The surgery went well and Dr. Cross and his staff were very efficient and nice and we were out of there sooner than we expected.  I now have two pretty gnarly incisions at the bottom of my armpits about two inches long.  They prepared me for excruciating pain and said that most women think the node biopsy is worse than the mastectomy.  The most uncomfortable part has been the injection sites from the radioactive material.  Let me back up.  To begin the node biopsy, you go to the Breast Center where they inject radioactive material around your areola.  The nurse then waves you down with a Geiger counter to make sure that none of the radioactive material got on any of your clothes or personal effects.  You are then instructed to massage your breasts for the next couple of hours before the surgery.  Nothing like standing in the magazine section of Target massaging your breasts and just daring someone to ask you something about it.

What's next?
We are still planning on the bi-lateral mastectomy with reconstruction.  We are meeting with two different plastic surgeons to get their opinions about the type of reconstruction I should have.  Right now, it's looking like I will just have the surgery where they insert an expander at the time of the mastectomy and gradually stretch things out for a few months and then replace the expander with an implant.  There are more complicated surgeries that use tissue and muscle from other parts of your body, but I'm not interested in something so involved.  I'm also not interested in anything that decreases my strength...you know, I have a lot of deer to slay with my new compound bow!

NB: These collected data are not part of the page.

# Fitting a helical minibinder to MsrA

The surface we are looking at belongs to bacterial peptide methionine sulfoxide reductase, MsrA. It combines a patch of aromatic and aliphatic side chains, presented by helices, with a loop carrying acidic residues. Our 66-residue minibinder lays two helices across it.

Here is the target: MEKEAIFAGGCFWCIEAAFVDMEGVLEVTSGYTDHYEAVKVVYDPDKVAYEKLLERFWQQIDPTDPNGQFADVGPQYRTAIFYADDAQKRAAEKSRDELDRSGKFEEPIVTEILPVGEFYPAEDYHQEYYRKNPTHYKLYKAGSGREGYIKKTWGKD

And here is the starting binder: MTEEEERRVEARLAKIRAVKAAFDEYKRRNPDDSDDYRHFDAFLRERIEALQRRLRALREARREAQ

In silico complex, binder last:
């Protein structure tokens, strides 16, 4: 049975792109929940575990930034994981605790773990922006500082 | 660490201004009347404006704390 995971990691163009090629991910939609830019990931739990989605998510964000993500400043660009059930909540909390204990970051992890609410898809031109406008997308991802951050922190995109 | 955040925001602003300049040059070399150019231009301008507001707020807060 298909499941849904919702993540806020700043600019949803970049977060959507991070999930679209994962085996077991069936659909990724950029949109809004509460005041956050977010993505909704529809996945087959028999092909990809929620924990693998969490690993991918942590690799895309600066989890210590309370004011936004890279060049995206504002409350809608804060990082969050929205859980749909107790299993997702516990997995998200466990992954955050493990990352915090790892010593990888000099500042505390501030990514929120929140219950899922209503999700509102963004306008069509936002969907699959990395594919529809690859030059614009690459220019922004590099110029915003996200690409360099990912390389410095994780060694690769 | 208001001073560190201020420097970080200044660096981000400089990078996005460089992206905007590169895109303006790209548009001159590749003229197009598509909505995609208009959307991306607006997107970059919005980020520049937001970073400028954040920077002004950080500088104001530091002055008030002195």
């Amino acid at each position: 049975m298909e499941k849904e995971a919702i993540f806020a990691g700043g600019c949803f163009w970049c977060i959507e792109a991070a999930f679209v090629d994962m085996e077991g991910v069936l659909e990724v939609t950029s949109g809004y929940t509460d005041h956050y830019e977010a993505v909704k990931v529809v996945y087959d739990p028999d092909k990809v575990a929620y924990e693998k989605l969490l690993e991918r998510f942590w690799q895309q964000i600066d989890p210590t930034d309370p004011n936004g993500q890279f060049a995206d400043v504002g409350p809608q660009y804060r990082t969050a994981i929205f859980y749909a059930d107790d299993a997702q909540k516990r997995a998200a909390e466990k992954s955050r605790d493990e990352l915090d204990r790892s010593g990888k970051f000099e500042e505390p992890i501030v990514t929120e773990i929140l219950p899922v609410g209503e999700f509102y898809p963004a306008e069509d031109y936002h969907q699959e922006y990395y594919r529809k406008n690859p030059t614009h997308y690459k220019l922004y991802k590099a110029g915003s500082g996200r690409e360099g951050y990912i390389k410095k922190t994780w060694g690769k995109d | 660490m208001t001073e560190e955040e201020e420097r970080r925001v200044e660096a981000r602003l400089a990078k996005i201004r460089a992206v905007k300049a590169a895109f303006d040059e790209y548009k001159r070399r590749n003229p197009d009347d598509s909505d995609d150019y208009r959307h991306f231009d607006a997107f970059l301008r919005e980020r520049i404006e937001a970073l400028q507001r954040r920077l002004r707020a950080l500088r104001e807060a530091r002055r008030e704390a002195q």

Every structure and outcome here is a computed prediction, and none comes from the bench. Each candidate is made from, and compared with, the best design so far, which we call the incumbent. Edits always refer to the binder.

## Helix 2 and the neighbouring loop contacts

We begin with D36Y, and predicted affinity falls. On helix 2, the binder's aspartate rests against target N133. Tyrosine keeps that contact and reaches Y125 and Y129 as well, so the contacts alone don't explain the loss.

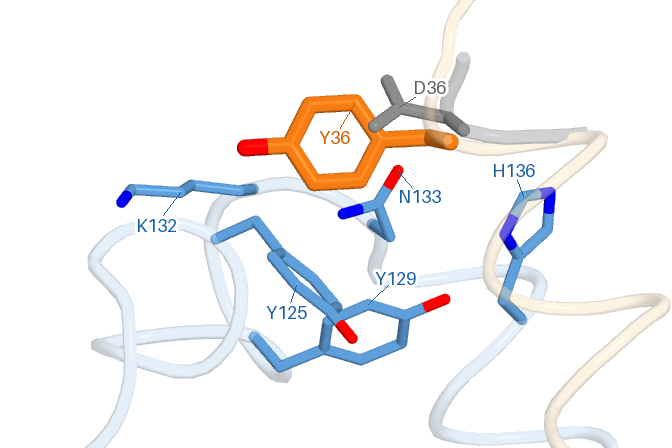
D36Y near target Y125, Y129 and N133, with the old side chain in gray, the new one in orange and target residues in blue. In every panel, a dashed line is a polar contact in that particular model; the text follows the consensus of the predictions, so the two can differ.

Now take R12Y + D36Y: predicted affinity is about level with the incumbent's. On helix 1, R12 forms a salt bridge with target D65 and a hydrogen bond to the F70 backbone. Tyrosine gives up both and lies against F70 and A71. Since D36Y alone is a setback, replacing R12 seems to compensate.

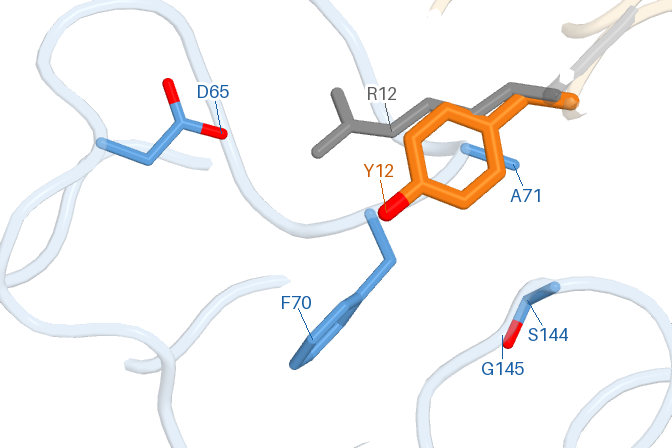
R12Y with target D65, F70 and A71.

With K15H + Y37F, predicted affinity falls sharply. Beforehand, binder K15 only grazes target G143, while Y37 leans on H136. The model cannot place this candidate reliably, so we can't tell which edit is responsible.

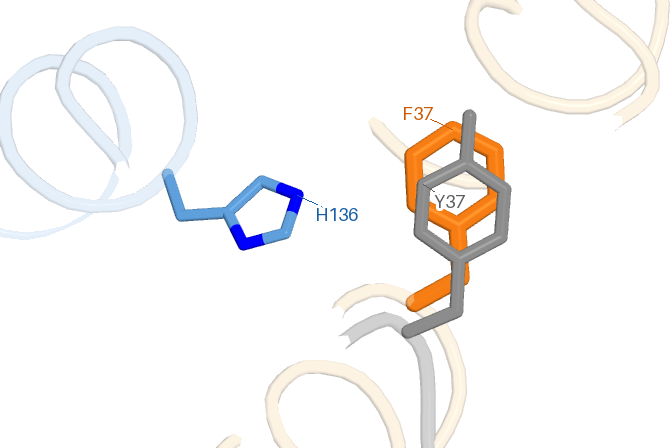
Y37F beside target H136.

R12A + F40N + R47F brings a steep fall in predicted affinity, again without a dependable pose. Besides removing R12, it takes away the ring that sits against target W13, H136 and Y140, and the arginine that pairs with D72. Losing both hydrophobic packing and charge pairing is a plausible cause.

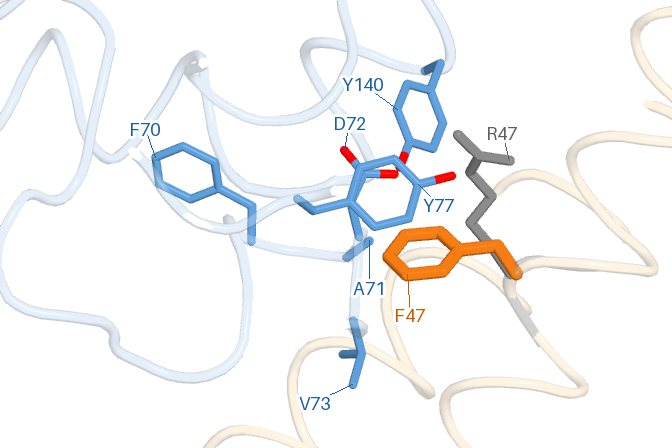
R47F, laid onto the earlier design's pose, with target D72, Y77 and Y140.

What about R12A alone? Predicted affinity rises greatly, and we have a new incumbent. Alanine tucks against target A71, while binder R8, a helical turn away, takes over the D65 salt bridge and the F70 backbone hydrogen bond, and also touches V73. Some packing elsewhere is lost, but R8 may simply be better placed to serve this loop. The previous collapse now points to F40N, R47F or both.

At this point it doesn't look like I will need any treatments after the initial surgery.  My main focus will be recovering from the surgery and getting back to my normal activities.  I did submit for the BRCA genetic test and came back positive for BRCA II.  This means that I will need to think about my ovarian health after the breast issue is taken care of.  Women that are BRCA II positive have a higher risk of developing ovarian cancer and there are not any good screenings for ovarian cancer at this point.

More than likely in a year's time I'll have a new set of knockers, will have gone through early menopause and will be looking at 2013 as just a bump in the road.  Thanks to everyone that has already offered such tremendous support.  I feel good about the whole process and I know that there will be highs and lows, but with the support of those I love, I'll get through this.  

I've got my tall boots and big-girl panties on for this new challenge!